**Prompt:**
Every word of the data must be reproduced in your reply exactly.
━━━ Data records
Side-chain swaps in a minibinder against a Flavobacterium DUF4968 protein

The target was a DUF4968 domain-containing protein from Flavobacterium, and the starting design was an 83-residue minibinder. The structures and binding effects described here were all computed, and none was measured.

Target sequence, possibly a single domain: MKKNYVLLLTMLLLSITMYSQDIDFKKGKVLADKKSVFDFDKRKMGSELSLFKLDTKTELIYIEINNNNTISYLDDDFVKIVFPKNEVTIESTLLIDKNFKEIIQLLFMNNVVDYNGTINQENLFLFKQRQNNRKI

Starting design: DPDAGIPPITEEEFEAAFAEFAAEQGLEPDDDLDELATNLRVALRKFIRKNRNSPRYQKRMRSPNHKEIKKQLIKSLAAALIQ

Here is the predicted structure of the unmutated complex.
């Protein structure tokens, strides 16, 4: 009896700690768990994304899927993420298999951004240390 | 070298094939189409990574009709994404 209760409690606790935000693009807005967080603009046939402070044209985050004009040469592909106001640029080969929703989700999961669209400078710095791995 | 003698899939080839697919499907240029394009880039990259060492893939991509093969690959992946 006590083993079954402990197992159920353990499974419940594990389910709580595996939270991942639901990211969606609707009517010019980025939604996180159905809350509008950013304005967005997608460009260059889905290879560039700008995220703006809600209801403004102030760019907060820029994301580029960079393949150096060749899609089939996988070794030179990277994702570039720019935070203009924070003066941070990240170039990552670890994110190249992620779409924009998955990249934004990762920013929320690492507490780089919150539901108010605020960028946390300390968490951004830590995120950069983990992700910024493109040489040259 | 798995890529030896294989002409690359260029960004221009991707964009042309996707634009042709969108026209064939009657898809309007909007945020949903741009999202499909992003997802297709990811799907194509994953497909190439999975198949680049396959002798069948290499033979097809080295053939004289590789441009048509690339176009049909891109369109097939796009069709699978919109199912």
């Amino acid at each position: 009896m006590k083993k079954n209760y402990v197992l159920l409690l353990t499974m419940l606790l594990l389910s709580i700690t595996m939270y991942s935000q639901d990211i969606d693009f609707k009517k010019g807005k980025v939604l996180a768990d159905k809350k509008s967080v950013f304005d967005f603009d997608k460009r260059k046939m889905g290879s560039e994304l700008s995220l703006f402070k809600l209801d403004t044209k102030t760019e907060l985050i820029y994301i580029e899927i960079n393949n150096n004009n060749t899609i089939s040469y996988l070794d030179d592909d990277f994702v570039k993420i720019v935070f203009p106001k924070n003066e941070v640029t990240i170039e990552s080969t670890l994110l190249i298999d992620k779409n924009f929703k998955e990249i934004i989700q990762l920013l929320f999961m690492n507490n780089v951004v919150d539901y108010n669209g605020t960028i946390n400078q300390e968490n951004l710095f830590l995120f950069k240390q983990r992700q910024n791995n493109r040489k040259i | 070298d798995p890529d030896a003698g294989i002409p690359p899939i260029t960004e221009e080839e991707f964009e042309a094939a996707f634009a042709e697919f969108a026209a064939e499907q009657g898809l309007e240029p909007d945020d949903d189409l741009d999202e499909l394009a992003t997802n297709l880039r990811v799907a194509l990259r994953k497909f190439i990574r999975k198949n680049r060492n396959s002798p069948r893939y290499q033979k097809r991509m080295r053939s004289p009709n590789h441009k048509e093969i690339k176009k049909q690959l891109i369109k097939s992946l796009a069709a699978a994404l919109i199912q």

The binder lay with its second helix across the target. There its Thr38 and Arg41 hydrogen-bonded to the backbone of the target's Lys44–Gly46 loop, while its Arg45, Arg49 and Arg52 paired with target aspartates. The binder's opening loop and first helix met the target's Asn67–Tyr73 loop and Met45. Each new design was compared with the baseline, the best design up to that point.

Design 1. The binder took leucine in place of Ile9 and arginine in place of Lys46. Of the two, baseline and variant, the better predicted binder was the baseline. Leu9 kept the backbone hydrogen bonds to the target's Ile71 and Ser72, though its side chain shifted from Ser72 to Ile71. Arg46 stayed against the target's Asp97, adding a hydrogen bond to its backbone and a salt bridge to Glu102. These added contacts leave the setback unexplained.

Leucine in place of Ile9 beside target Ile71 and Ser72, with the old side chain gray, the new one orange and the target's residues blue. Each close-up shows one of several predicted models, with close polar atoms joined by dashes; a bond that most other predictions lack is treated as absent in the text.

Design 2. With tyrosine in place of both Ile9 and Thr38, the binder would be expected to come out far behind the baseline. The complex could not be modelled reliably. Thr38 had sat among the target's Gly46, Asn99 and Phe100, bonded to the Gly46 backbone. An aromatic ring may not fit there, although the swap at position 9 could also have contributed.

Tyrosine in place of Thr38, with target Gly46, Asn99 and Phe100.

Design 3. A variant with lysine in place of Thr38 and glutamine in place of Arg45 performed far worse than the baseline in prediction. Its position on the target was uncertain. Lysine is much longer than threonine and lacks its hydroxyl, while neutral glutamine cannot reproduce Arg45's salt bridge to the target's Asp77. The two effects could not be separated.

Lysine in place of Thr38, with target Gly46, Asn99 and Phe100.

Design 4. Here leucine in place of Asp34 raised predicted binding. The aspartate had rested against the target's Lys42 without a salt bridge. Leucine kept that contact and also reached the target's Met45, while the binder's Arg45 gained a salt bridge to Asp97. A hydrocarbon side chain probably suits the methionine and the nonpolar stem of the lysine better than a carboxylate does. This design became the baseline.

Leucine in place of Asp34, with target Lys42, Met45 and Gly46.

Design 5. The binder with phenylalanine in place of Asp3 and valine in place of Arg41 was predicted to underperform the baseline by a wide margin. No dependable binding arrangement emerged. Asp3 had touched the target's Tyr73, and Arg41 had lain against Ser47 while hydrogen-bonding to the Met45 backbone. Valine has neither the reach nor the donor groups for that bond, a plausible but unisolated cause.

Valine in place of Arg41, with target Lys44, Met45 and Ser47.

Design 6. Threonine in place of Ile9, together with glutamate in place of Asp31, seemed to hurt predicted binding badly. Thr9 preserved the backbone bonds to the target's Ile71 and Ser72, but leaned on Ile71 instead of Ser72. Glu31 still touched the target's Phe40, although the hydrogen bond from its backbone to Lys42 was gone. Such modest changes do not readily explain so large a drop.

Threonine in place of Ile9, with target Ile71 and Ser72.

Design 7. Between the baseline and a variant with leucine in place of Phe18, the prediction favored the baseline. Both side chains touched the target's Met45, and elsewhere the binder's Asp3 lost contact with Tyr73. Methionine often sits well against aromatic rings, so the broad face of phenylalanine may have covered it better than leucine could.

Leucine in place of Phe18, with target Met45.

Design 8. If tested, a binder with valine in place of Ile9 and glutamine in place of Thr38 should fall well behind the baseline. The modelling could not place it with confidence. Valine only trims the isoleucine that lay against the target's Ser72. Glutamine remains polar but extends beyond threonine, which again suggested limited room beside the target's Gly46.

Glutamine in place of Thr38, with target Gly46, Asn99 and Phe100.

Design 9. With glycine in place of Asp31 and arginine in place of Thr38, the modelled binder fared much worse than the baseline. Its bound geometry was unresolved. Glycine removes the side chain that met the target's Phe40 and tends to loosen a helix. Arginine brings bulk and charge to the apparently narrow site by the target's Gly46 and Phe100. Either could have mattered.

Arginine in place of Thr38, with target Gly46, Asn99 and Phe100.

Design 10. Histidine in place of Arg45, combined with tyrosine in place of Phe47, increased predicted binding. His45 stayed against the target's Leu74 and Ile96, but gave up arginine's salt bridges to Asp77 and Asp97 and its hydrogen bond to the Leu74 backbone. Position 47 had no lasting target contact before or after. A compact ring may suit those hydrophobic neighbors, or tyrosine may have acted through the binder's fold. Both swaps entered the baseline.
━━━━━━
**Completed exercise:**
Side-chain swaps in a minibinder against a Flavobacterium DUF4968 protein

The target was a DUF4968 domain-containing protein from Flavobacterium, and the starting design was an 83-residue minibinder. The structures and binding effects described here were all computed, and none was measured.

Target sequence, possibly a single domain: MKKNYVLLLTMLLLSITMYSQDIDFKKGKVLADKKSVFDFDKRKMGSELSLFKLDTKTELIYIEINNNNTISYLDDDFVKIVFPKNEVTIESTLLIDKNFKEIIQLLFMNNVVDYNGTINQENLFLFKQRQNNRKI

Starting design: DPDAGIPPITEEEFEAAFAEFAAEQGLEPDDDLDELATNLRVALRKFIRKNRNSPRYQKRMRSPNHKEIKKQLIKSLAAALIQ

Here is the predicted structure of the unmutated complex.
């Protein structure tokens, strides 16, 4: 009896700690768990994304899927993420298999951004240390 | 070298094939189409990574009709994404 209760409690606790935000693009807005967080603009046939402070044209985050004009040469592909106001640029080969929703989700999961669209400078710095791995 | 003698899939080839697919499907240029394009880039990259060492893939991509093969690959992946 006590083993079954402990197992159920353990499974419940594990389910709580595996939270991942639901990211969606609707009517010019980025939604996180159905809350509008950013304005967005997608460009260059889905290879560039700008995220703006809600209801403004102030760019907060820029994301580029960079393949150096060749899609089939996988070794030179990277994702570039720019935070203009924070003066941070990240170039990552670890994110190249992620779409924009998955990249934004990762920013929320690492507490780089919150539901108010605020960028946390300390968490951004830590995120950069983990992700910024493109040489040259 | 798995890529030896294989002409690359260029960004221009991707964009042309996707634009042709969108026209064939009657898809309007909007945020949903741009999202499909992003997802297709990811799907194509994953497909190439999975198949680049396959002798069948290499033979097809080295053939004289590789441009048509690339176009049909891109369109097939796009069709699978919109199912």
């Amino acid at each position: 009896m006590k083993k079954n209760y402990v197992l159920l409690l353990t499974m419940l606790l594990l389910s709580i700690t595996m939270y991942s935000q639901d990211i969606d693009f609707k009517k010019g807005k980025v939604l996180a768990d159905k809350k509008s967080v950013f304005d967005f603009d997608k460009r260059k046939m889905g290879s560039e994304l700008s995220l703006f402070k809600l209801d403004t044209k102030t760019e907060l985050i820029y994301i580029e899927i960079n393949n150096n004009n060749t899609i089939s040469y996988l070794d030179d592909d990277f994702v570039k993420i720019v935070f203009p106001k924070n003066e941070v640029t990240i170039e990552s080969t670890l994110l190249i298999d992620k779409n924009f929703k998955e990249i934004i989700q990762l920013l929320f999961m690492n507490n780089v951004v919150d539901y108010n669209g605020t960028i946390n400078q300390e968490n951004l710095f830590l995120f950069k240390q983990r992700q910024n791995n493109r040489k040259i | 070298d798995p890529d030896a003698g294989i002409p690359p899939i260029t960004e221009e080839e991707f964009e042309a094939a996707f634009a042709e697919f969108a026209a064939e499907q009657g898809l309007e240029p909007d945020d949903d189409l741009d999202e499909l394009a992003t997802n297709l880039r990811v799907a194509l990259r994953k497909f190439i990574r999975k198949n680049r060492n396959s002798p069948r893939y290499q033979k097809r991509m080295r053939s004289p009709n590789h441009k048509e093969i690339k176009k049909q690959l891109i369109k097939s992946l796009a069709a699978a994404l919109i199912q």

The binder lay with its second helix across the target. There its Thr38 and Arg41 hydrogen-bonded to the backbone of the target's Lys44–Gly46 loop, while its Arg45, Arg49 and Arg52 paired with target aspartates. The binder's opening loop and first helix met the target's Asn67–Tyr73 loop and Met45. Each new design was compared with the baseline, the best design up to that point.

Design 1. The binder took leucine in place of Ile9 and arginine in place of Lys46. Of the two, baseline and variant, the better predicted binder was the baseline. Leu9 kept the backbone hydrogen bonds to the target's Ile71 and Ser72, though its side chain shifted from Ser72 to Ile71. Arg46 stayed against the target's Asp97, adding a hydrogen bond to its backbone and a salt bridge to Glu102. These added contacts leave the setback unexplained.

Leucine in place of Ile9 beside target Ile71 and Ser72, with the old side chain gray, the new one orange and the target's residues blue. Each close-up shows one of several predicted models, with close polar atoms joined by dashes; a bond that most other predictions lack is treated as absent in the text.

Design 2. With tyrosine in place of both Ile9 and Thr38, the binder would be expected to come out far behind the baseline. The complex could not be modelled reliably. Thr38 had sat among the target's Gly46, Asn99 and Phe100, bonded to the Gly46 backbone. An aromatic ring may not fit there, although the swap at position 9 could also have contributed.

Tyrosine in place of Thr38, with target Gly46, Asn99 and Phe100.

Design 3. A variant with lysine in place of Thr38 and glutamine in place of Arg45 performed far worse than the baseline in prediction. Its position on the target was uncertain. Lysine is much longer than threonine and lacks its hydroxyl, while neutral glutamine cannot reproduce Arg45's salt bridge to the target's Asp77. The two effects could not be separated.

Lysine in place of Thr38, with target Gly46, Asn99 and Phe100.

Design 4. Here leucine in place of Asp34 raised predicted binding. The aspartate had rested against the target's Lys42 without a salt bridge. Leucine kept that contact and also reached the target's Met45, while the binder's Arg45 gained a salt bridge to Asp97. A hydrocarbon side chain probably suits the methionine and the nonpolar stem of the lysine better than a carboxylate does. This design became the baseline.

Leucine in place of Asp34, with target Lys42, Met45 and Gly46.

Design 5. The binder with phenylalanine in place of Asp3 and valine in place of Arg41 was predicted to underperform the baseline by a wide margin. No dependable binding arrangement emerged. Asp3 had touched the target's Tyr73, and Arg41 had lain against Ser47 while hydrogen-bonding to the Met45 backbone. Valine has neither the reach nor the donor groups for that bond, a plausible but unisolated cause.

Valine in place of Arg41, with target Lys44, Met45 and Ser47.

Design 6. Threonine in place of Ile9, together with glutamate in place of Asp31, seemed to hurt predicted binding badly. Thr9 preserved the backbone bonds to the target's Ile71 and Ser72, but leaned on Ile71 instead of Ser72. Glu31 still touched the target's Phe40, although the hydrogen bond from its backbone to Lys42 was gone. Such modest changes do not readily explain so large a drop.

Threonine in place of Ile9, with target Ile71 and Ser72.

Design 7. Between the baseline and a variant with leucine in place of Phe18, the prediction favored the baseline. Both side chains touched the target's Met45, and elsewhere the binder's Asp3 lost contact with Tyr73. Methionine often sits well against aromatic rings, so the broad face of phenylalanine may have covered it better than leucine could.

Leucine in place of Phe18, with target Met45.

Design 8. If tested, a binder with valine in place of Ile9 and glutamine in place of Thr38 should fall well behind the baseline. The modelling could not place it with confidence. Valine only trims the isoleucine that lay against the target's Ser72. Glutamine remains polar but extends beyond threonine, which again suggested limited room beside the target's Gly46.

Glutamine in place of Thr38, with target Gly46, Asn99 and Phe100.

Design 9. With glycine in place of Asp31 and arginine in place of Thr38, the modelled binder fared much worse than the baseline. Its bound geometry was unresolved. Glycine removes the side chain that met the target's Phe40 and tends to loosen a helix. Arginine brings bulk and charge to the apparently narrow site by the target's Gly46 and Phe100. Either could have mattered.

Arginine in place of Thr38, with target Gly46, Asn99 and Phe100.

Design 10. Histidine in place of Arg45, combined with tyrosine in place of Phe47, increased predicted binding. His45 stayed against the target's Leu74 and Ile96, but gave up arginine's salt bridges to Asp77 and Asp97 and its hydrogen bond to the Leu74 backbone. Position 47 had no lasting target contact before or after. A compact ring may suit those hydrophobic neighbors, or tyrosine may have acted through the binder's fold. Both swaps entered the baseline.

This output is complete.